News

Ingenuity Mars helicopter will be ‘pushed to limit’ on test flights, Nasa says

Nasa project manager MiMi Aung said she got ‘goose bumps’ watching the first controlled flight on another planet.
Nasa project manager MiMi Aung said she got ‘goose bumps’ watching the first controlled flight on another planet.

Nasa scientists who successfully executed the first controlled flight on another planet said the Ingenuity Mars helicopter will be “pushed to the limit” during future tests.
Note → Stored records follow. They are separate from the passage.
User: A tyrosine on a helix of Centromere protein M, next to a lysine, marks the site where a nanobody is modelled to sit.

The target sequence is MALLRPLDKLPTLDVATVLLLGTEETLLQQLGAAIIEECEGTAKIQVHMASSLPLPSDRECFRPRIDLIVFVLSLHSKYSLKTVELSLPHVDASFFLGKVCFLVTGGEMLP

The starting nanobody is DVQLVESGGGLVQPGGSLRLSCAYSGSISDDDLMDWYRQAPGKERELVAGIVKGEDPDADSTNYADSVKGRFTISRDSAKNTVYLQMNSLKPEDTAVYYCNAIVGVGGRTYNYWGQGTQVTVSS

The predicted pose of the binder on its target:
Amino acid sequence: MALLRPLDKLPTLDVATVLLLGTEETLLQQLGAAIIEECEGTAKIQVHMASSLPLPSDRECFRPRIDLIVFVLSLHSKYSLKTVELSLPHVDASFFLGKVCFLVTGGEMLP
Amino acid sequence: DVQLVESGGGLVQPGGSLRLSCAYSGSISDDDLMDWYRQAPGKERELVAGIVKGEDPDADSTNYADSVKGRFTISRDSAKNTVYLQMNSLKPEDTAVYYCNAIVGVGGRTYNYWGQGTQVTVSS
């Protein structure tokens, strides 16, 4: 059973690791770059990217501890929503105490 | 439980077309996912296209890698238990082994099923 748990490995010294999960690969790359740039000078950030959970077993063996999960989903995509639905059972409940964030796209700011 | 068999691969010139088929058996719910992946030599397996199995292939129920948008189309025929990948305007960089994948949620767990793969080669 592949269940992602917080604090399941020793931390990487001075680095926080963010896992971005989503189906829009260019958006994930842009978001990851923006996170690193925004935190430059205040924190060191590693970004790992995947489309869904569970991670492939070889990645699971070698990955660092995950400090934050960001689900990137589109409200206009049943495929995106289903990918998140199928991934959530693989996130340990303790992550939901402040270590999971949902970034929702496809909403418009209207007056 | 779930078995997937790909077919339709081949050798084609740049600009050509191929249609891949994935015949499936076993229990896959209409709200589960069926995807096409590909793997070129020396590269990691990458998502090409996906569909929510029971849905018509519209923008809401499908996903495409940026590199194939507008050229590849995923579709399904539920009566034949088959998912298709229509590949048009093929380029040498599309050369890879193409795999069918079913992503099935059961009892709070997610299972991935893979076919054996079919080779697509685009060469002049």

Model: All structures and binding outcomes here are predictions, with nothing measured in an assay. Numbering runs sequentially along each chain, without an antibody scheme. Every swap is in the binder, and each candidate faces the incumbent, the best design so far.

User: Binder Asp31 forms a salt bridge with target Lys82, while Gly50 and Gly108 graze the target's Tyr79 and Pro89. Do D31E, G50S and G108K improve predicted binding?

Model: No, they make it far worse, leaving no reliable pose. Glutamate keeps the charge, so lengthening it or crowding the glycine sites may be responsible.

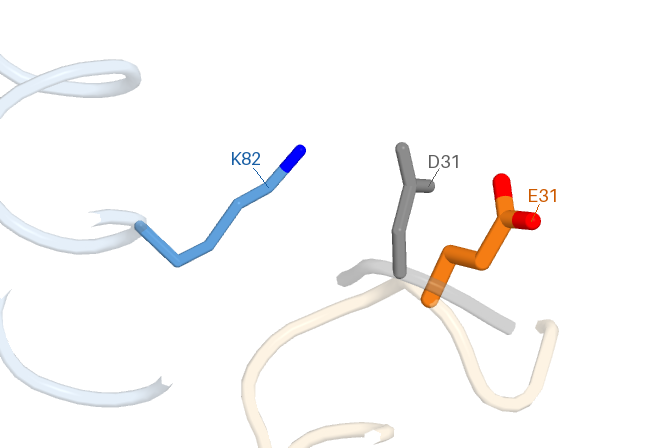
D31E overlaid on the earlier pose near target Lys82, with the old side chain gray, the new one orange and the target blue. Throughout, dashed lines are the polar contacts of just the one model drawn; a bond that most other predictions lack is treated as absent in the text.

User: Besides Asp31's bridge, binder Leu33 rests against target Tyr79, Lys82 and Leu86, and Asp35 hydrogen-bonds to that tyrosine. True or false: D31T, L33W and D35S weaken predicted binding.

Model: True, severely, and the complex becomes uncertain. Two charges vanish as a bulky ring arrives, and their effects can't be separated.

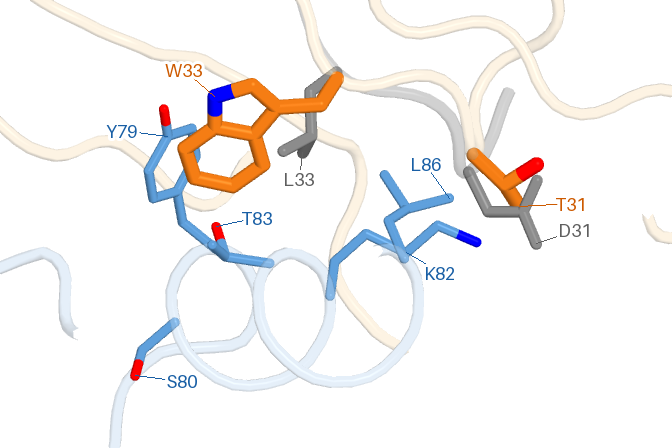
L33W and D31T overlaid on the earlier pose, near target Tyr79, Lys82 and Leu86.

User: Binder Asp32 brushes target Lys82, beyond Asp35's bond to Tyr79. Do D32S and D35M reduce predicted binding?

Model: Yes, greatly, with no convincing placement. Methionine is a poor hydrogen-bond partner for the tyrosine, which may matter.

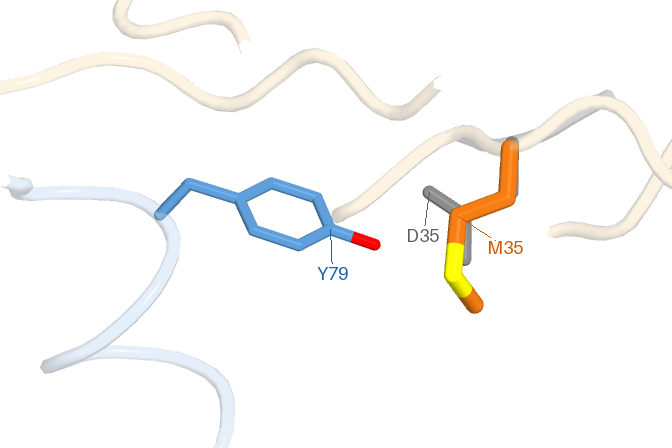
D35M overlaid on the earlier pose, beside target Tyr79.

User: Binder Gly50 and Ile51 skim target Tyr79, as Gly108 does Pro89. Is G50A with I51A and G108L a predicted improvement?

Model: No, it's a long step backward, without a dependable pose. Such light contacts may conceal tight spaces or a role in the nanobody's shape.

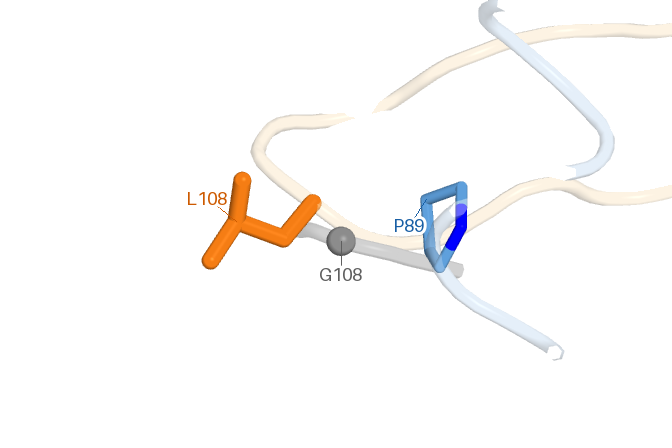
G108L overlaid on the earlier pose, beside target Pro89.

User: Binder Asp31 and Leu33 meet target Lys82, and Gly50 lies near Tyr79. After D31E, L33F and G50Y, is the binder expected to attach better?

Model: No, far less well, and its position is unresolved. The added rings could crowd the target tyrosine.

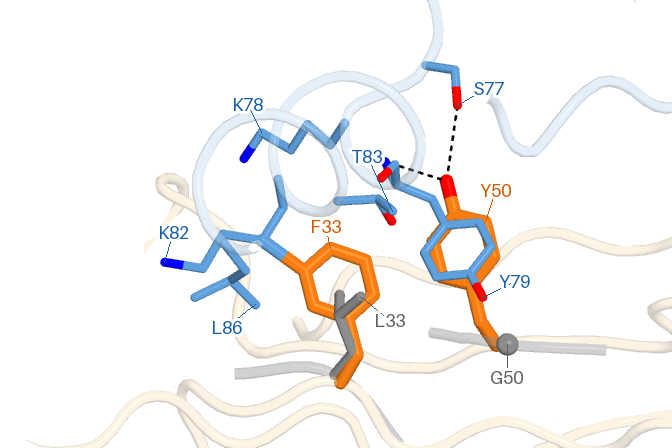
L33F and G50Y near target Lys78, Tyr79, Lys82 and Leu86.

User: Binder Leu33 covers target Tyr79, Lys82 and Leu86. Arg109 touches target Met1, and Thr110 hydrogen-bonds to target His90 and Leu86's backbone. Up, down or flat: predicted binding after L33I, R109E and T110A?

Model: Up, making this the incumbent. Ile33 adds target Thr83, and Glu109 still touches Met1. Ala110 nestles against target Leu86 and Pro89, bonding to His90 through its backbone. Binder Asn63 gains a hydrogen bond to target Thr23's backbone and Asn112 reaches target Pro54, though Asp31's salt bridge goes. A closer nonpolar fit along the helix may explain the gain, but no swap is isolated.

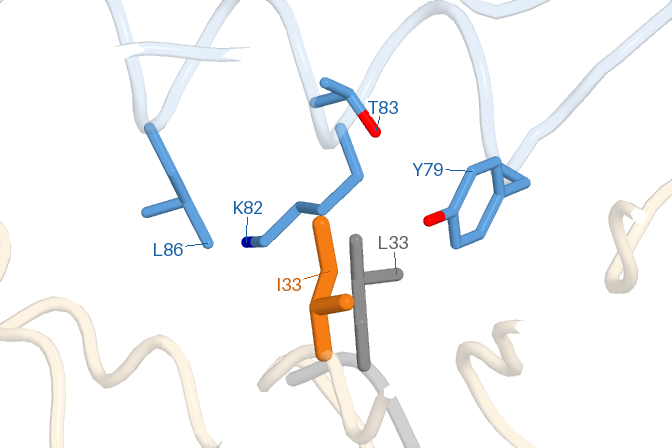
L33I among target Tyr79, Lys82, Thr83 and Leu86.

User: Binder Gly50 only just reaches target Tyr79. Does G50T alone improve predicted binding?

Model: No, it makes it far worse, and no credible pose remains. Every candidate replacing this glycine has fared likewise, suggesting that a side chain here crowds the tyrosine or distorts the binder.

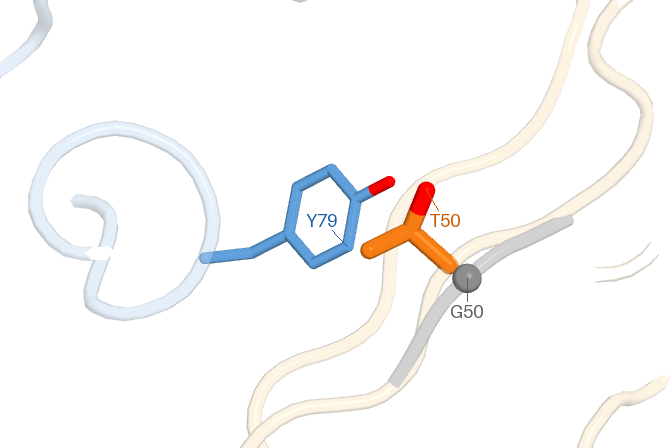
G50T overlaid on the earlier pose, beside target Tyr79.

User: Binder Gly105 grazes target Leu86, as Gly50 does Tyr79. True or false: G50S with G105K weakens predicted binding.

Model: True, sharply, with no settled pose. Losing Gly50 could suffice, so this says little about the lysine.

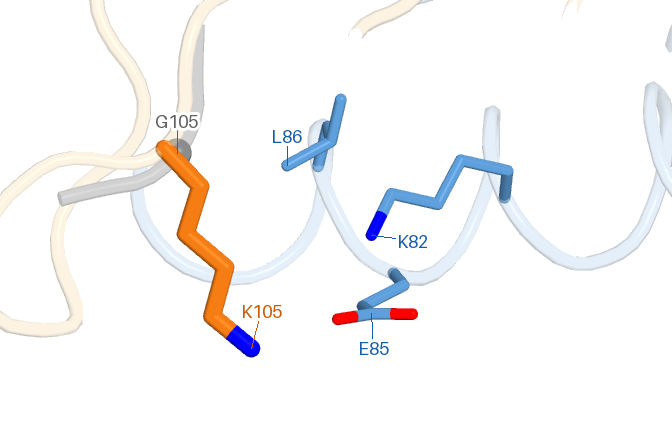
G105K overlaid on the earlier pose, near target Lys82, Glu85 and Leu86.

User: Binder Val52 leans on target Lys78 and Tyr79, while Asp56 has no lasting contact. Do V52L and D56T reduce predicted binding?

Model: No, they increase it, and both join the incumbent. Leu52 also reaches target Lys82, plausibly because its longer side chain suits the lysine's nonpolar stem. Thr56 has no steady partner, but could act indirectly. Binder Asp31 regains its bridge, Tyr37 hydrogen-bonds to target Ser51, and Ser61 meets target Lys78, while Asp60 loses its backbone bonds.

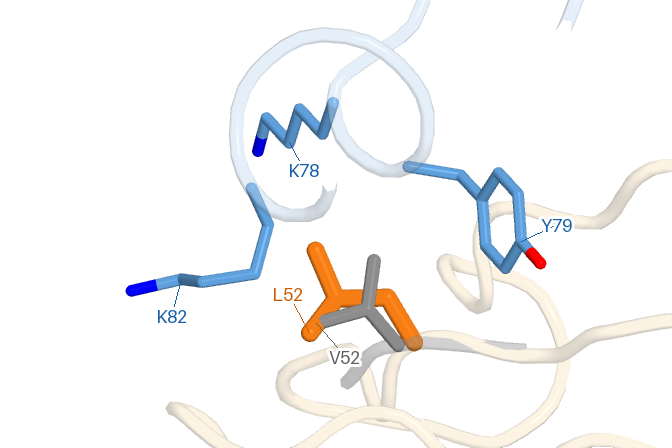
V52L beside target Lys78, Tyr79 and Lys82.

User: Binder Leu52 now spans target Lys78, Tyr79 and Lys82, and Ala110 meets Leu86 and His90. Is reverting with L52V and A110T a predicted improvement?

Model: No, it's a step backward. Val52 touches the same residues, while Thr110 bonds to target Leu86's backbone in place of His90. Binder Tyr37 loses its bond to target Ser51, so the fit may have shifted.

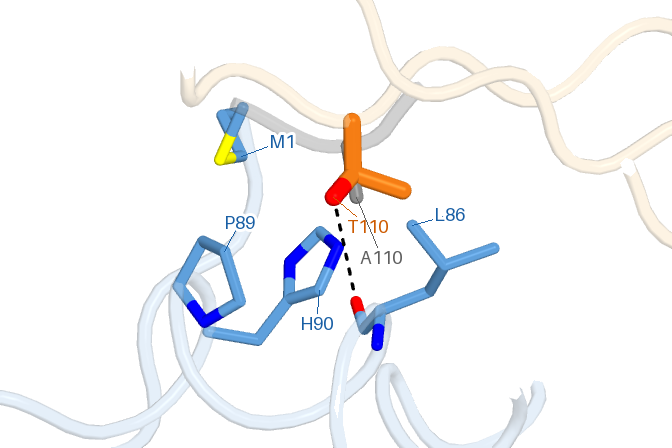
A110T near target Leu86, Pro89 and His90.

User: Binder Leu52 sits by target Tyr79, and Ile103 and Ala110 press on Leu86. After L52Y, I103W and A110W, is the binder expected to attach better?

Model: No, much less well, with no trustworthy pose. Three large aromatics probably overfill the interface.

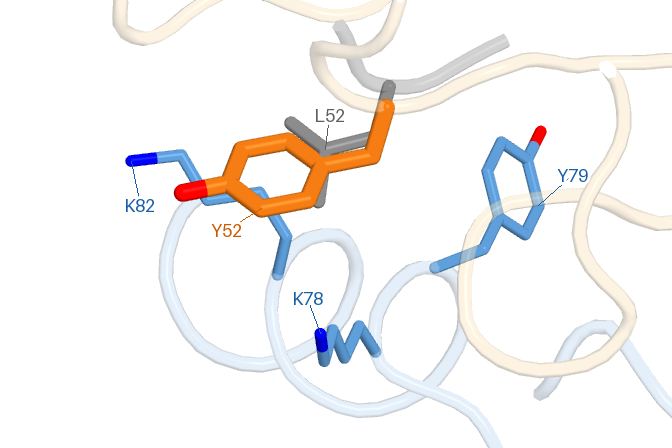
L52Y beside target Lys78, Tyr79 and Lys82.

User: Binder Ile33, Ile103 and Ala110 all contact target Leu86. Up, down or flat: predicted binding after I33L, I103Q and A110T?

Asked during a post-flight press conference if Nasa wants its helicopter to crash to show it has tested the full range of its capabilities, MiMi Aung, the project manager at Nasa’s Jet Propulsion Laboratory (JPL), said she expects it will “meet its limit”.

Nasa’s Ingenuity Mars miniature helicopter completed the first powered, controlled flight on another planet on Monday, and will attempt to complete four more test flights involving further distances and higher altitudes in the next two weeks.
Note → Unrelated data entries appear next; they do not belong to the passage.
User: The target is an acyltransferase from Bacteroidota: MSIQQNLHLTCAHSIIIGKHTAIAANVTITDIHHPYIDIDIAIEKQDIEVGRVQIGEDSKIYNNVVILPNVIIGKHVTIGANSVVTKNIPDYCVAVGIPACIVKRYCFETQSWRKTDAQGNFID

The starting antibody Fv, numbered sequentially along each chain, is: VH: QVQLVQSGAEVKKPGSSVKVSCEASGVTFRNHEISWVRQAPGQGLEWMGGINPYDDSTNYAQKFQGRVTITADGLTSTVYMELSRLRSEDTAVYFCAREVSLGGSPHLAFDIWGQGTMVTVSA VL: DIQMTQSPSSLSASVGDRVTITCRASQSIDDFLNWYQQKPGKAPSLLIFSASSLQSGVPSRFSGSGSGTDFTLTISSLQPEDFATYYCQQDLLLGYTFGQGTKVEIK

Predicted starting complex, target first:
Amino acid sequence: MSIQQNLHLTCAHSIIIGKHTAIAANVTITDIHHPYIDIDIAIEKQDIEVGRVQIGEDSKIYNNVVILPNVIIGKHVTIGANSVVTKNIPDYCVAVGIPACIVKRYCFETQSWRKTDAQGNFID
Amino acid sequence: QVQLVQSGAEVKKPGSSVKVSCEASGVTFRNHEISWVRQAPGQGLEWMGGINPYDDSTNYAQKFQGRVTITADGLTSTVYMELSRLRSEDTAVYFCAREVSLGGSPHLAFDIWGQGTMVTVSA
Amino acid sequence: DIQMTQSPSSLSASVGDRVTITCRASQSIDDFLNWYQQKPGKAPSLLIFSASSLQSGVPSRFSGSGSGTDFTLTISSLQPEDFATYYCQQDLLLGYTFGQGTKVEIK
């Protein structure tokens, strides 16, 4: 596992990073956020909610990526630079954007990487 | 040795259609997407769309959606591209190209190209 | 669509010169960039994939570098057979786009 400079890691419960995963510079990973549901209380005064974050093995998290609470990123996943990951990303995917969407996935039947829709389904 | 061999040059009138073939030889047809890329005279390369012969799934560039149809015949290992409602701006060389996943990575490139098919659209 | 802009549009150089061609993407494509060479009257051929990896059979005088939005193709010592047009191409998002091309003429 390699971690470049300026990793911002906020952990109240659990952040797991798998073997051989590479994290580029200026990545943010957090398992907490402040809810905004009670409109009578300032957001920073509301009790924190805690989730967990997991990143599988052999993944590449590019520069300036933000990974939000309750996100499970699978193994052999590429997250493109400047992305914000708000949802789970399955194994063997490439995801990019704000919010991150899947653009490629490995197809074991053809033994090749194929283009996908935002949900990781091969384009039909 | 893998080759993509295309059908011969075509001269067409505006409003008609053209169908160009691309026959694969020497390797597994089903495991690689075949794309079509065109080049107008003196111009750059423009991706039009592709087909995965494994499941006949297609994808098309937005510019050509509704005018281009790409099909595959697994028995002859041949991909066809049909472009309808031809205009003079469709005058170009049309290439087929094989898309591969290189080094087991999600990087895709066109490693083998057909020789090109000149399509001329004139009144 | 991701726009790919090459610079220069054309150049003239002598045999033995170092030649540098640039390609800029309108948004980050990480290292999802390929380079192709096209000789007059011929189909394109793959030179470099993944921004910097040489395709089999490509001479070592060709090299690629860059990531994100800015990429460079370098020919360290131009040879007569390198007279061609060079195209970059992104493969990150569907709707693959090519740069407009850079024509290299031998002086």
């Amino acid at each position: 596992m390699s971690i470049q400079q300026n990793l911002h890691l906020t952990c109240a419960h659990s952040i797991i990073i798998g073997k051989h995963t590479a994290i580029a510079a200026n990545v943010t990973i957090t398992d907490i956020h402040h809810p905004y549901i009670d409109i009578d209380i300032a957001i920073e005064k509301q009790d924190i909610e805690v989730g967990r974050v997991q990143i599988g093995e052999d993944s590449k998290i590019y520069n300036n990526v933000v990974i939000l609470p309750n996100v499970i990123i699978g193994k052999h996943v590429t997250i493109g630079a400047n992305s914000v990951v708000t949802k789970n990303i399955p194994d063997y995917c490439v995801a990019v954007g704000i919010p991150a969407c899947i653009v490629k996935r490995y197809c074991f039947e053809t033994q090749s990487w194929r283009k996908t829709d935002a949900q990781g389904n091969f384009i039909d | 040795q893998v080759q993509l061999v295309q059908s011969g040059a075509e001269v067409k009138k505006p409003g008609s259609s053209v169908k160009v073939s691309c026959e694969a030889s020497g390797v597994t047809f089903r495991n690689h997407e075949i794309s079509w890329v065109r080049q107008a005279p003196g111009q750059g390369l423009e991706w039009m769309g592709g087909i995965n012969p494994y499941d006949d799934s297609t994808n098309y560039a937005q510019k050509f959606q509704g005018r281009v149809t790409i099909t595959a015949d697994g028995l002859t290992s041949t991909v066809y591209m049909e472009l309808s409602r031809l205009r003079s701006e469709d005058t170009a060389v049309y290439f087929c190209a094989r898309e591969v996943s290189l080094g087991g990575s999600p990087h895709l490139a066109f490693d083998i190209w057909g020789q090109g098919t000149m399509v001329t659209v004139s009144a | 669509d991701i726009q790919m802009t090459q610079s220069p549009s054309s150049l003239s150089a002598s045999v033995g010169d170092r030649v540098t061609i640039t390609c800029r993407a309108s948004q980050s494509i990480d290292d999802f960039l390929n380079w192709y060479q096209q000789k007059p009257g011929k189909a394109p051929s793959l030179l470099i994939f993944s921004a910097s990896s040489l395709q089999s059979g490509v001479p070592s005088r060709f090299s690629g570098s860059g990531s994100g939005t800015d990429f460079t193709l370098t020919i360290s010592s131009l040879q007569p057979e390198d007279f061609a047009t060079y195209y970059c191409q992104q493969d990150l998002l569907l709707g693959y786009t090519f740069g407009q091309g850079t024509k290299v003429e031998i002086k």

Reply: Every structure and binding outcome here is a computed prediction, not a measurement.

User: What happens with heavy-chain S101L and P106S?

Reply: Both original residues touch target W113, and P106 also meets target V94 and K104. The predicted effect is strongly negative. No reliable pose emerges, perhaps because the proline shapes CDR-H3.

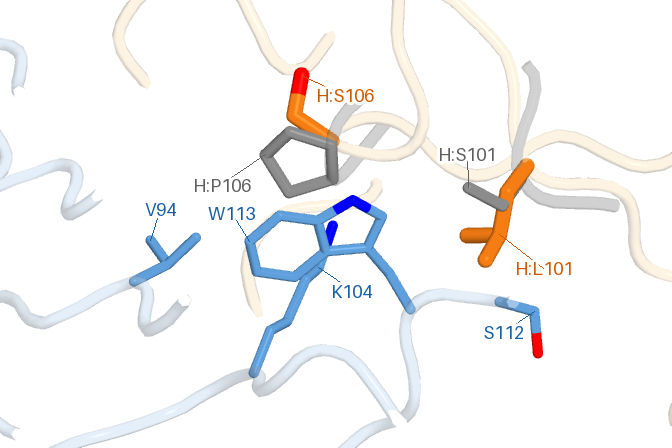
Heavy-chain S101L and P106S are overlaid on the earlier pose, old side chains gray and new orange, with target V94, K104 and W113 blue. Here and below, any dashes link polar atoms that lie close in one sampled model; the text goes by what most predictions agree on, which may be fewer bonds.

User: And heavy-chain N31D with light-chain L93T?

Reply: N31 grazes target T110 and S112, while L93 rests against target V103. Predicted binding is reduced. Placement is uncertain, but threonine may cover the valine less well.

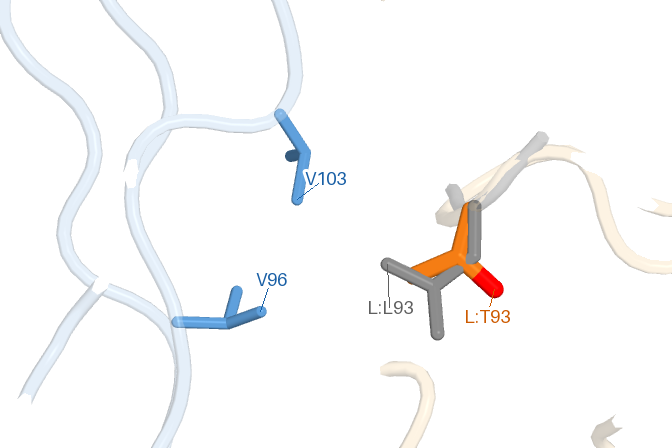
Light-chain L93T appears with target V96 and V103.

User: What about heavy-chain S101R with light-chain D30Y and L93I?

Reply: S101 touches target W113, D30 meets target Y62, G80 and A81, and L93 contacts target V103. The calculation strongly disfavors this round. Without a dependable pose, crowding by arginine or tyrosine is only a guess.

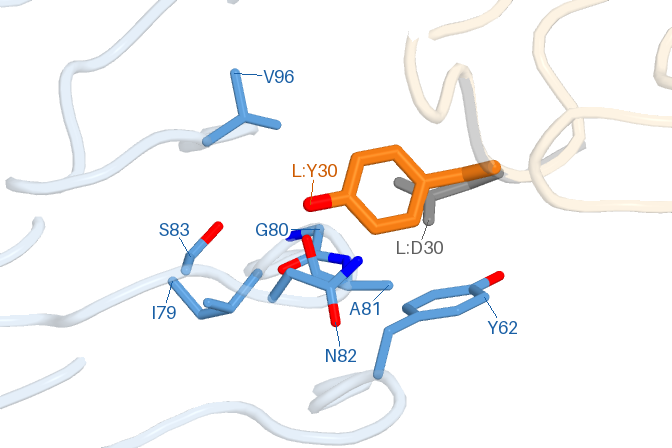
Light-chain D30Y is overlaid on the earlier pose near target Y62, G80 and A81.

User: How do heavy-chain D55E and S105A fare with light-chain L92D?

The news of its historic first successful flight, which involved hovering in the air around 10 feet above the surface of the red planet, was met by cheers and applause at mission control in the early hours of Monday morning.

US President Joe Biden praised Nasa’s team, saying the success of the mission proves “anything is possible”.

He said on Twitter: “NASA proved once again that with relentless determination and the power of America’s best minds, anything is possible.”

During Nasa’s press conference on Monday, Ms Aung said she got “goose bumps” while watching footage of the helicopter’s first successful flight.

She said: “It looks just the way we tested in our space simulator chamber, an absolutely beautiful flight…

“Our team has been working over six years towards our dream of experimenting the first ever flight on Mars, and this morning our dream came true.”

She added: “We do want it to be pushed to the limit.

“Ultimately, because going faster, further, our models match what we saw in our flight chamber, but we want to push against the wind, we want to push against the speed, and ultimately we expect the helicopter will meet its limit.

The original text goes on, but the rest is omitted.